First impressions of Tokyo: infinite in all directions

“So Leah, what is there to do in this deadbeat town?” I asked as our taxi drove through the crooked, brightly lit and phenomenally crowded streets of Shinjuku. “Because, let’s be honest, right now it looks pretty dead”.
The grey skies and intermittent rain had done little to stem the tide of humanity as it swept through one of Japan’s most densely populated districts as locals and tourists wandered streets, food vendors shouted at passers plying their wares and five story shoe stores did a roaring trade in the floors overhead. 
We had arrived by Shinkansen from Kyoto earlier in the afternoon. Our bullet train wove through a mishmash of skyscrapers before we arrived in the middle of the city at Tokyo Station. At that point we noticed it was eerily quiet at 4pm in one of the busiest train stations in the world. Then we heard it. It started with the scuffing of shoes on tiled footpaths but soon it was a thunderous stampede as an enormous mass of suited and tied commuters rounded a corner.
It seemed like everyone in the city had finished work in an instant all descending on the one train station in what I thought would be our last seconds of life as thousands of people barrelled towards us but the effect was remarkably and completely predictably civilised. Millions of people travel by subway everyday but it never reaches the levels of chaos we’ve experienced in London or Paris. I can put this down to one reason: everyone seems to know where they’re going, how to get there and how long it will take. Confused travellers are not tolerated. Presumably because I couldn’t find one. Thankfully we found someone who could speak English well enough to put us on a train heading in more or less the right direction.
After our taxi ride through Shinjuku we checked into our hotel and joined the throng on the streets where the vendors could obviously sense that ours was a hunger that only foreign, suspicious-looking food could extinguish. We were in and out of shops and cafe’s for hours before we decided that the night was ripe for exploration so we wandered over the road, back into the post-modern dislocating labyrinth of Shinjuku Station to board a train to Roppongi and Tokyo Tower. We were on our way to check out the city lights through the rain and see our new home-base from the best vantage point in the city.
We walked out of one of a billion exits at Roppongi and saw the Tokyo Tower staring straight back at us, glowing a vibrant orange as the Tower lit the drizzle as it fell against the darkness on the wet spring evening. We followed its beacon and eventually found ourselves at its feet before purchasing out tickets and zooming up 160 metres to the first observation deck. Even heaped with a heavy coating of rain the city is vivacious and bold, but the thing that stood out most to me was its boundlessness. Tokyo. Just. Goes. It pulses and spreads its vibrance and dynamism in all directions. It doesn’t end. Here is an amazing sight for a newcomer to the city.

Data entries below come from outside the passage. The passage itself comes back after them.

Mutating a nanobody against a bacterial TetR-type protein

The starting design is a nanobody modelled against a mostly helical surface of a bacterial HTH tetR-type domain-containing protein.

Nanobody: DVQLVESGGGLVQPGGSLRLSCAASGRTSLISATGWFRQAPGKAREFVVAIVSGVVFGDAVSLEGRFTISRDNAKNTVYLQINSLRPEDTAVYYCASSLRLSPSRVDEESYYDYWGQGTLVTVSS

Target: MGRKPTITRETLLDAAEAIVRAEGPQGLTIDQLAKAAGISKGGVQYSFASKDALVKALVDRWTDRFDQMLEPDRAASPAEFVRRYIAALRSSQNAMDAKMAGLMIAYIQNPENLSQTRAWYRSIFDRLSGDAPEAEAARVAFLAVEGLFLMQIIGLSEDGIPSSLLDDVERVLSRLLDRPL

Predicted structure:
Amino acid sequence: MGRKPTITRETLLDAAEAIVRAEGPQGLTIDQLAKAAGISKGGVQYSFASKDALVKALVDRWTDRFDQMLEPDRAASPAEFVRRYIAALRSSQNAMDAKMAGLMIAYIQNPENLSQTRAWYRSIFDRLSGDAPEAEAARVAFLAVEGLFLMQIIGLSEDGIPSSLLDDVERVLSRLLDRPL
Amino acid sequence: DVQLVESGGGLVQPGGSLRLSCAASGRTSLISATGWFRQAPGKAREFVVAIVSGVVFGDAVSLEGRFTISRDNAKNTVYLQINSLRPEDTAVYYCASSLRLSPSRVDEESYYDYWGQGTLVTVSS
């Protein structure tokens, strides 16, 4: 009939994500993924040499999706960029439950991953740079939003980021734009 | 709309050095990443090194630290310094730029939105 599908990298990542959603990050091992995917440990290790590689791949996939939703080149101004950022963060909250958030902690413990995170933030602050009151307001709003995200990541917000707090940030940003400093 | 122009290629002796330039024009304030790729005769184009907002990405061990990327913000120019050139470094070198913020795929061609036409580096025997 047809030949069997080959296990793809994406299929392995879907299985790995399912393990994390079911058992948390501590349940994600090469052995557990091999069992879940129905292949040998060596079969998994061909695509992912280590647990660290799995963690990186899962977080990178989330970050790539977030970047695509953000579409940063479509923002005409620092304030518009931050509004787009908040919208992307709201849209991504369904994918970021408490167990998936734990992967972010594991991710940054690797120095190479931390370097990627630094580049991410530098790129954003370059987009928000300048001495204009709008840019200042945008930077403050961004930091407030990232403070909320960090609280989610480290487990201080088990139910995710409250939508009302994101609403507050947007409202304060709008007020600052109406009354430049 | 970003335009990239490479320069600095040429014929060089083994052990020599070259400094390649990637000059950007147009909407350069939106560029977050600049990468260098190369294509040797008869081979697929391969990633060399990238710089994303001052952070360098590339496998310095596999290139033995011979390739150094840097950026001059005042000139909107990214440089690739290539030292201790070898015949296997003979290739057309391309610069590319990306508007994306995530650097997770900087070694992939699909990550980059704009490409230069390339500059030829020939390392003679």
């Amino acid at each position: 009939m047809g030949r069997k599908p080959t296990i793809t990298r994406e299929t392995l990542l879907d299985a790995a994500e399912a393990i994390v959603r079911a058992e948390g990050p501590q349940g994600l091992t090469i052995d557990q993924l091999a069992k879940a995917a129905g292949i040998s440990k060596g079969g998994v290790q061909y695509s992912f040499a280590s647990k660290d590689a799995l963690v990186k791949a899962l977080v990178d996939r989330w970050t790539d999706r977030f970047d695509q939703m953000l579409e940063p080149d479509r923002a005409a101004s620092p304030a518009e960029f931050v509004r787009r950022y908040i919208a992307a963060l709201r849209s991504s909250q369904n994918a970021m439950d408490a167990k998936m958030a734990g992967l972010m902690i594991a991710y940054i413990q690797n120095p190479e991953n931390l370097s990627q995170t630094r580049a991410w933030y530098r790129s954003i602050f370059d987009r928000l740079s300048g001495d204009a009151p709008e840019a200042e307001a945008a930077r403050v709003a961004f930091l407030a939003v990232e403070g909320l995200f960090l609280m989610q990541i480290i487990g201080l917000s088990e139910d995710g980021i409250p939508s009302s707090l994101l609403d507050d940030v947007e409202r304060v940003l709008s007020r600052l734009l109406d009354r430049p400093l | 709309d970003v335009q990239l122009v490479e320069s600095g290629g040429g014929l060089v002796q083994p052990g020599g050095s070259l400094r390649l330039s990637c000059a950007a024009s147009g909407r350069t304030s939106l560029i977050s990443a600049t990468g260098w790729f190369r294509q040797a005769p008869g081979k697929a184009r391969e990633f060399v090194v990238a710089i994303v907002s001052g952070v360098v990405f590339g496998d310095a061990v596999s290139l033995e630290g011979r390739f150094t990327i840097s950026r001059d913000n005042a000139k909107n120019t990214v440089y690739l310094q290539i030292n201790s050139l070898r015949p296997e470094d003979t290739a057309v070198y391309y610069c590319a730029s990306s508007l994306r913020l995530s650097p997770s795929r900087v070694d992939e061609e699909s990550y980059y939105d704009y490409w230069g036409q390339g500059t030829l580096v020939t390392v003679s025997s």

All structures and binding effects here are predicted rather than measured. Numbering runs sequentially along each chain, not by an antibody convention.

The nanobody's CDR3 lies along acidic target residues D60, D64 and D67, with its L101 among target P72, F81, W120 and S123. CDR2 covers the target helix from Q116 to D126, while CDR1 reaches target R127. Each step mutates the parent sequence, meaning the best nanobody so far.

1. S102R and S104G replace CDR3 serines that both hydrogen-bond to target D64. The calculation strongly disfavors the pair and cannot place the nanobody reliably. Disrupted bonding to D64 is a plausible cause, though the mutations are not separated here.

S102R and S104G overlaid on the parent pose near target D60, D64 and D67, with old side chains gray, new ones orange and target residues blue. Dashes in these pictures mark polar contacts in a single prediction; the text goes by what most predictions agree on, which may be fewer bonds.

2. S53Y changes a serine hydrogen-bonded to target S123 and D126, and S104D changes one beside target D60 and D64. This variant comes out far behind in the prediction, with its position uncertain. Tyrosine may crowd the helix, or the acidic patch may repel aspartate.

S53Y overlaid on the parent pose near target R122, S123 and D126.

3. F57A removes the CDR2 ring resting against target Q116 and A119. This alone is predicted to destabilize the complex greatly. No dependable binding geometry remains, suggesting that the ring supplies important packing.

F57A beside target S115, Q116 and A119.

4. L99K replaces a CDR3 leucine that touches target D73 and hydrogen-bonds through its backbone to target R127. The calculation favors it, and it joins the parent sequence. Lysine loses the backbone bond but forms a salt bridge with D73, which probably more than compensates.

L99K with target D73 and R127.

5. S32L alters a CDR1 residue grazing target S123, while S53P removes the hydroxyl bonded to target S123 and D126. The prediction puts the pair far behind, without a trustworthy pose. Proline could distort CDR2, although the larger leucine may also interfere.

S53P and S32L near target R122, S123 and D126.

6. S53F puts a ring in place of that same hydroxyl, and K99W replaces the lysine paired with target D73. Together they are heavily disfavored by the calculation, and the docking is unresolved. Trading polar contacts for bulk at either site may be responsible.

The rain, swept by strong winds, lashed the screens from in front of us but it didn’t obscure the views of row upon disjointed buildings, elevated roadways, enumerate bridges, shimmering harbours and dauntless skyscrapers each marking their peaks with glowing red beacons. At this relatively low height, however, everything seems to be behind everything else. For the best view, you have to go higher.
So for an additional fee, we travelled up the Special Observatory elevator which rocketed us up to the tallest deck at 250 metres.
This really added perspective. At this height you feel further away from everything but your vision is unobscured and everything seems to be right there. The Rainbow Bridge was so close you feel you could walk across it, Roppongi Hills was a mere rope-swing away. But remaining is the incredible endlessness of the city. This is something that you might think may be solved by daylight, but you’d be wrong as the sun simply provides further scope for the sprawl making the city feel that much more impressive.
After a short stay at the top we were moved along as the observatory closed for the evening. We headed back to the madness of Shinjuku Station and its dislocationism and resident heaving masses.
We were not 12 hours into our stay and Tokyo had already dismantled all of my preconceived notions and blown apart my concept of infinity. Alright Tokyo, what else you got?